** What the task requires **
Find how many lines in the entries below carry the word "CheY" and answer with only that figure.

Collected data
BEGIN

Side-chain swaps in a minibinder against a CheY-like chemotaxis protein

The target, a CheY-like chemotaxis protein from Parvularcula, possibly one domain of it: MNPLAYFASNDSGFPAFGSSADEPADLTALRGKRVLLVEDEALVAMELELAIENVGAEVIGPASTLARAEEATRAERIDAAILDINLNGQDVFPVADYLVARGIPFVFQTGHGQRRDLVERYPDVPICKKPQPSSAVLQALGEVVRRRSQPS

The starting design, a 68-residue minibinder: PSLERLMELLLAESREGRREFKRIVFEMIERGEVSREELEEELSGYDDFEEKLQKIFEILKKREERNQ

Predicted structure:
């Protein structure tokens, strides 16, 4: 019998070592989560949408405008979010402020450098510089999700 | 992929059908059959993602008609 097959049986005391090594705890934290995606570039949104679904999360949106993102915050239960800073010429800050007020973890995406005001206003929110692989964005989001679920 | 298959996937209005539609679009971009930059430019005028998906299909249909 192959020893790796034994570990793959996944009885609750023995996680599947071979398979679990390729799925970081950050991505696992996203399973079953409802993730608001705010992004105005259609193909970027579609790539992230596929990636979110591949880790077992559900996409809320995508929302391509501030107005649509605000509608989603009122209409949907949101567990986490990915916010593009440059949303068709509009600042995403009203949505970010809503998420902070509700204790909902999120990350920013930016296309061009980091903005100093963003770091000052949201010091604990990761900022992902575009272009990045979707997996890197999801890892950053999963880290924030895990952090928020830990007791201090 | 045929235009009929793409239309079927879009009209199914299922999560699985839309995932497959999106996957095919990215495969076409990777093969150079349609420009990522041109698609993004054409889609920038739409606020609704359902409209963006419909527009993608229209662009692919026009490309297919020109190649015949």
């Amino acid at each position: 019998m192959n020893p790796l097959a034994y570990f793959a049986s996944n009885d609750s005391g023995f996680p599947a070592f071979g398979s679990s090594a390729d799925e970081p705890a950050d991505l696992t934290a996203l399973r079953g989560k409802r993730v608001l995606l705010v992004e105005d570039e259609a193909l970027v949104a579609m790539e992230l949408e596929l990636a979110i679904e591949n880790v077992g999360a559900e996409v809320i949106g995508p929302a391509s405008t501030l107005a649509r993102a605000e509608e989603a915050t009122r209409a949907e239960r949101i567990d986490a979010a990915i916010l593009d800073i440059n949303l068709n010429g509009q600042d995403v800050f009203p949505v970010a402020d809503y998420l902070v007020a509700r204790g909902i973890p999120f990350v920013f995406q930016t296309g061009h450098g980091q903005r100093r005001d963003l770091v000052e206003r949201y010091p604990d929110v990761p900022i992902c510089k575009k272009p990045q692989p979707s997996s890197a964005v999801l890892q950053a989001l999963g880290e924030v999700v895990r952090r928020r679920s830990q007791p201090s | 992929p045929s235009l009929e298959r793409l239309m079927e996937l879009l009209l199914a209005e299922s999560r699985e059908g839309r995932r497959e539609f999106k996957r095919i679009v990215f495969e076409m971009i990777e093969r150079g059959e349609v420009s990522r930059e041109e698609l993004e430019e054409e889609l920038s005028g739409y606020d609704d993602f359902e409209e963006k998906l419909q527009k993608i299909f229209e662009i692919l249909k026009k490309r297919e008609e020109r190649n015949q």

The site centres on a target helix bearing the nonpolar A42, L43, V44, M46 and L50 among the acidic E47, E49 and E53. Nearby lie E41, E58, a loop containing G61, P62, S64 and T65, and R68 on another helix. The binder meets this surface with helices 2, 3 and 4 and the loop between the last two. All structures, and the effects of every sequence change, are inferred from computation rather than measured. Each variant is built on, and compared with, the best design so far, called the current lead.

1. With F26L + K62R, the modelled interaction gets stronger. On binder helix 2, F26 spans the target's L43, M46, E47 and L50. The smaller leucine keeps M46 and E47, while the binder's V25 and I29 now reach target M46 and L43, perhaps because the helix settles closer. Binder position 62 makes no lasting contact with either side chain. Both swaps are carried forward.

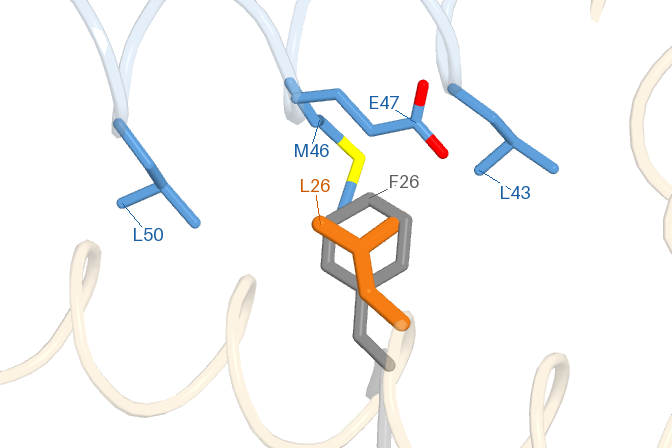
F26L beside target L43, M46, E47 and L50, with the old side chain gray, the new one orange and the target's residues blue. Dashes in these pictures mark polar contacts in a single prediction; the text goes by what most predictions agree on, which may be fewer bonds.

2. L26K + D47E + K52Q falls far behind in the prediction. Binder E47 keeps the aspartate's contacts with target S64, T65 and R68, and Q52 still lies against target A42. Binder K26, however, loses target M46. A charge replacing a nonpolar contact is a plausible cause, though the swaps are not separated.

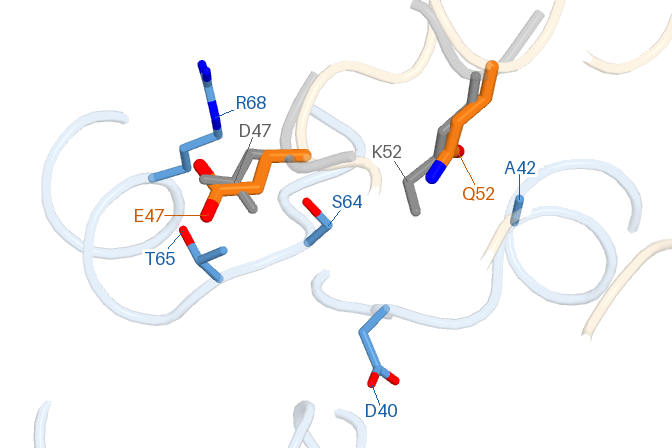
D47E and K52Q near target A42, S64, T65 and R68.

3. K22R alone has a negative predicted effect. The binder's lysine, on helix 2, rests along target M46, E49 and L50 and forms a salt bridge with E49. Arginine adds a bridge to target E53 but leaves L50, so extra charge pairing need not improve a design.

END
BEGIN

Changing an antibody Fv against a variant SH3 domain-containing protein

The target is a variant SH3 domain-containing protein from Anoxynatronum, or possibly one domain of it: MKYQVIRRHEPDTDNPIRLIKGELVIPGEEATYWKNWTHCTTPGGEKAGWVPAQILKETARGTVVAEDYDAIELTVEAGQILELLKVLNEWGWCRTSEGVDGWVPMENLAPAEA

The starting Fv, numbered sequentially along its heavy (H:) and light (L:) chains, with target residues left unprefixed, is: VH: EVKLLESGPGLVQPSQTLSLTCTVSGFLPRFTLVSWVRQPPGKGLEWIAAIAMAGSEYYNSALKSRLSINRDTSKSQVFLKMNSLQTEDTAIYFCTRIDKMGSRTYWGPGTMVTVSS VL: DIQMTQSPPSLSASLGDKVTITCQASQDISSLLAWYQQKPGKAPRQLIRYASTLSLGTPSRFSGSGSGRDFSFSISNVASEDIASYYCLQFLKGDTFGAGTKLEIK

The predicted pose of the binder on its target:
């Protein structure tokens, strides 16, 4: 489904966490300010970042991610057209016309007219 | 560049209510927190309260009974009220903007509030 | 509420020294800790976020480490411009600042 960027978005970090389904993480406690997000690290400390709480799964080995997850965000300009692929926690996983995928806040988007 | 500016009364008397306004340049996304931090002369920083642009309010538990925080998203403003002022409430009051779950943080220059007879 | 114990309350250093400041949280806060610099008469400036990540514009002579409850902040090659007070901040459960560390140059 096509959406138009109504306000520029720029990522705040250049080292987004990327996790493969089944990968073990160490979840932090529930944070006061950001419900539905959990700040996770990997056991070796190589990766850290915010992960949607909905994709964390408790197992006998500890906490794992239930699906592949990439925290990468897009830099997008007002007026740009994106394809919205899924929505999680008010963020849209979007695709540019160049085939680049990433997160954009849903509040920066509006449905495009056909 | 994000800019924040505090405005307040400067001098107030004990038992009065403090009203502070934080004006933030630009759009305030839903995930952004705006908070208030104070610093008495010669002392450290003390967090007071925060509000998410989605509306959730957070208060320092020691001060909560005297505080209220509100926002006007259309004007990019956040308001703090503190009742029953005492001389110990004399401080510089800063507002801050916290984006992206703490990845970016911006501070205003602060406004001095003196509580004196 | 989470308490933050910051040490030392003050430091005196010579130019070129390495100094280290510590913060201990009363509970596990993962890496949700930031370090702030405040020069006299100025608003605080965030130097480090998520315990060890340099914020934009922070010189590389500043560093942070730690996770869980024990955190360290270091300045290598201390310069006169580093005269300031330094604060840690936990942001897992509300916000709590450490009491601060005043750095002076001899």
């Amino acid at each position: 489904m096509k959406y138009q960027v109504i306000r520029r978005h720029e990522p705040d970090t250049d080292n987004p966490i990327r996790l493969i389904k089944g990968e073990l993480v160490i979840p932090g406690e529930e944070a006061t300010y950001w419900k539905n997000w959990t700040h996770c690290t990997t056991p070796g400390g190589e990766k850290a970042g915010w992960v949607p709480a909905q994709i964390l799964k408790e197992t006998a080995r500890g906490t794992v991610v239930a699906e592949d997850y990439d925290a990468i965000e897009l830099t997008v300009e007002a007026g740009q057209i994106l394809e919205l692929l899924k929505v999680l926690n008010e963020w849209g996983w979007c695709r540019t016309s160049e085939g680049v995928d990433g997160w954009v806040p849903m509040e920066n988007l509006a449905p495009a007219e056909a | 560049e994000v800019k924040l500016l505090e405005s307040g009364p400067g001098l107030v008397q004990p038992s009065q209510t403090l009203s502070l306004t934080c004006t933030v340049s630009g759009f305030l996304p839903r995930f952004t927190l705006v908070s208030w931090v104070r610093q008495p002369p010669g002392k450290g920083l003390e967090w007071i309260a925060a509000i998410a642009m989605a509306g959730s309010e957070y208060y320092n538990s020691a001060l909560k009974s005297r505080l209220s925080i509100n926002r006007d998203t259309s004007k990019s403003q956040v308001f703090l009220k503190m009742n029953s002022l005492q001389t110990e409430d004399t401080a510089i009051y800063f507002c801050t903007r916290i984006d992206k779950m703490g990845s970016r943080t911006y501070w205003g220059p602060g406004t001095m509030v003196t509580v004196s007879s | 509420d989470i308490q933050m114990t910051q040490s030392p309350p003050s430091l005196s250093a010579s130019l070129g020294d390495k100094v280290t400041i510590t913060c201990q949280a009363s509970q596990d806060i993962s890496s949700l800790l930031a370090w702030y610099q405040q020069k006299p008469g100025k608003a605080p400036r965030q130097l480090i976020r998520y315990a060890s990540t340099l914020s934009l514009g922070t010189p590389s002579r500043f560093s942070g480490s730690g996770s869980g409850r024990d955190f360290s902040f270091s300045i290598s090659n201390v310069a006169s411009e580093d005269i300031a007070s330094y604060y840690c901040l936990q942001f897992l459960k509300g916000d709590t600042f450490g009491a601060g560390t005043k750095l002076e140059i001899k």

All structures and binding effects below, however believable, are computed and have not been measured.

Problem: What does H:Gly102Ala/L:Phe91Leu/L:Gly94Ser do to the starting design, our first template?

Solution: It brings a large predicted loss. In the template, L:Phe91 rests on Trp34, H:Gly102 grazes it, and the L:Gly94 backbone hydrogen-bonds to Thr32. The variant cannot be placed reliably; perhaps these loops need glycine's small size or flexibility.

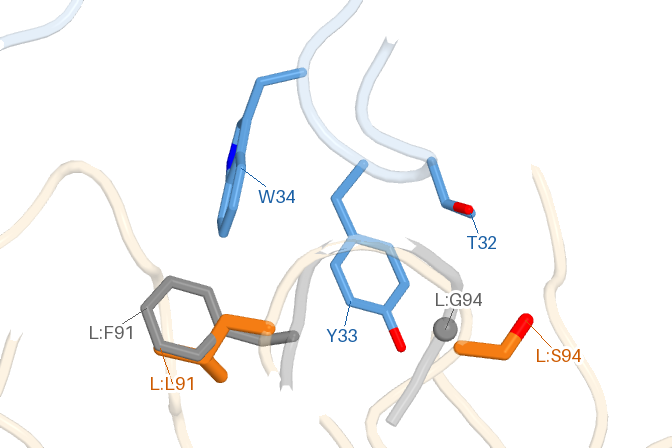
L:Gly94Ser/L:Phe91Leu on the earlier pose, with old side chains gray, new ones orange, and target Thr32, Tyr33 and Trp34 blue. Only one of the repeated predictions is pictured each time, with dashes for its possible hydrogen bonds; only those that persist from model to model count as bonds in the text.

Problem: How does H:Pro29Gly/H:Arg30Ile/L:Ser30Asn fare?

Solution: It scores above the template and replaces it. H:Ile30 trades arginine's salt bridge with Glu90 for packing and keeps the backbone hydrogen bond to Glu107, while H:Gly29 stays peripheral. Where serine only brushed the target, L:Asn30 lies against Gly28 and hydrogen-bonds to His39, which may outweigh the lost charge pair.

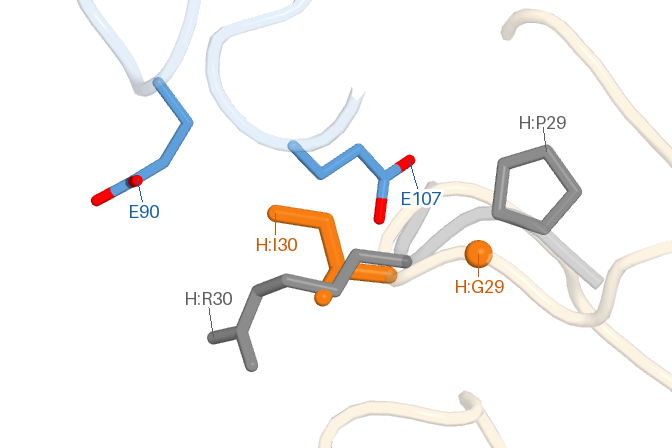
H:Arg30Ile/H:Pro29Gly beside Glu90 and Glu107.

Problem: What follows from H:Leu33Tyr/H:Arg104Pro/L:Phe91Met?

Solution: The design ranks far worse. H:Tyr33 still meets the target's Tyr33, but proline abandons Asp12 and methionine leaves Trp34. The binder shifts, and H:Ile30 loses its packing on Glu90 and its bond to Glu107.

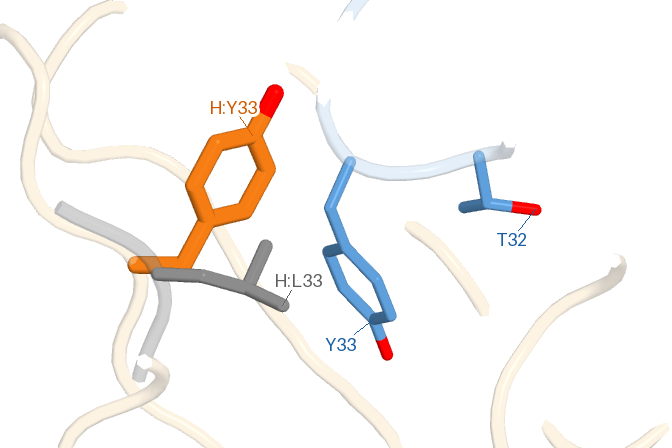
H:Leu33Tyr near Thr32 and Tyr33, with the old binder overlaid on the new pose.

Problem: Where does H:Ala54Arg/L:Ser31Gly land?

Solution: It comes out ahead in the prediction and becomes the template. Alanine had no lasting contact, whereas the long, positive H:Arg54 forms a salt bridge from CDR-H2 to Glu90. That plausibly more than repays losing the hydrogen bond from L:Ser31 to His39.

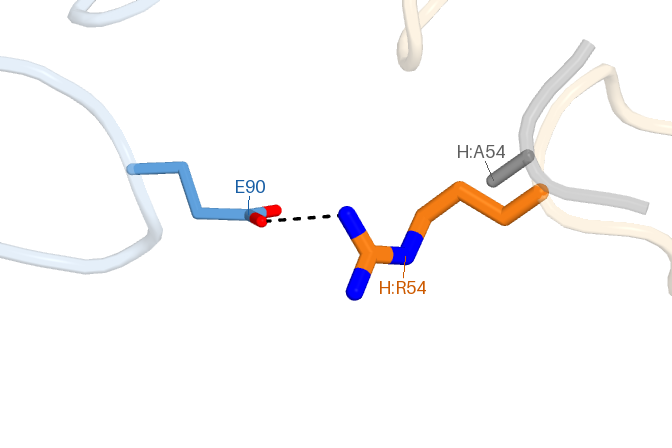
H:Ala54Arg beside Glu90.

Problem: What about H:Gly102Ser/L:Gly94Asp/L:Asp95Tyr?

END

** Exercise solution **
2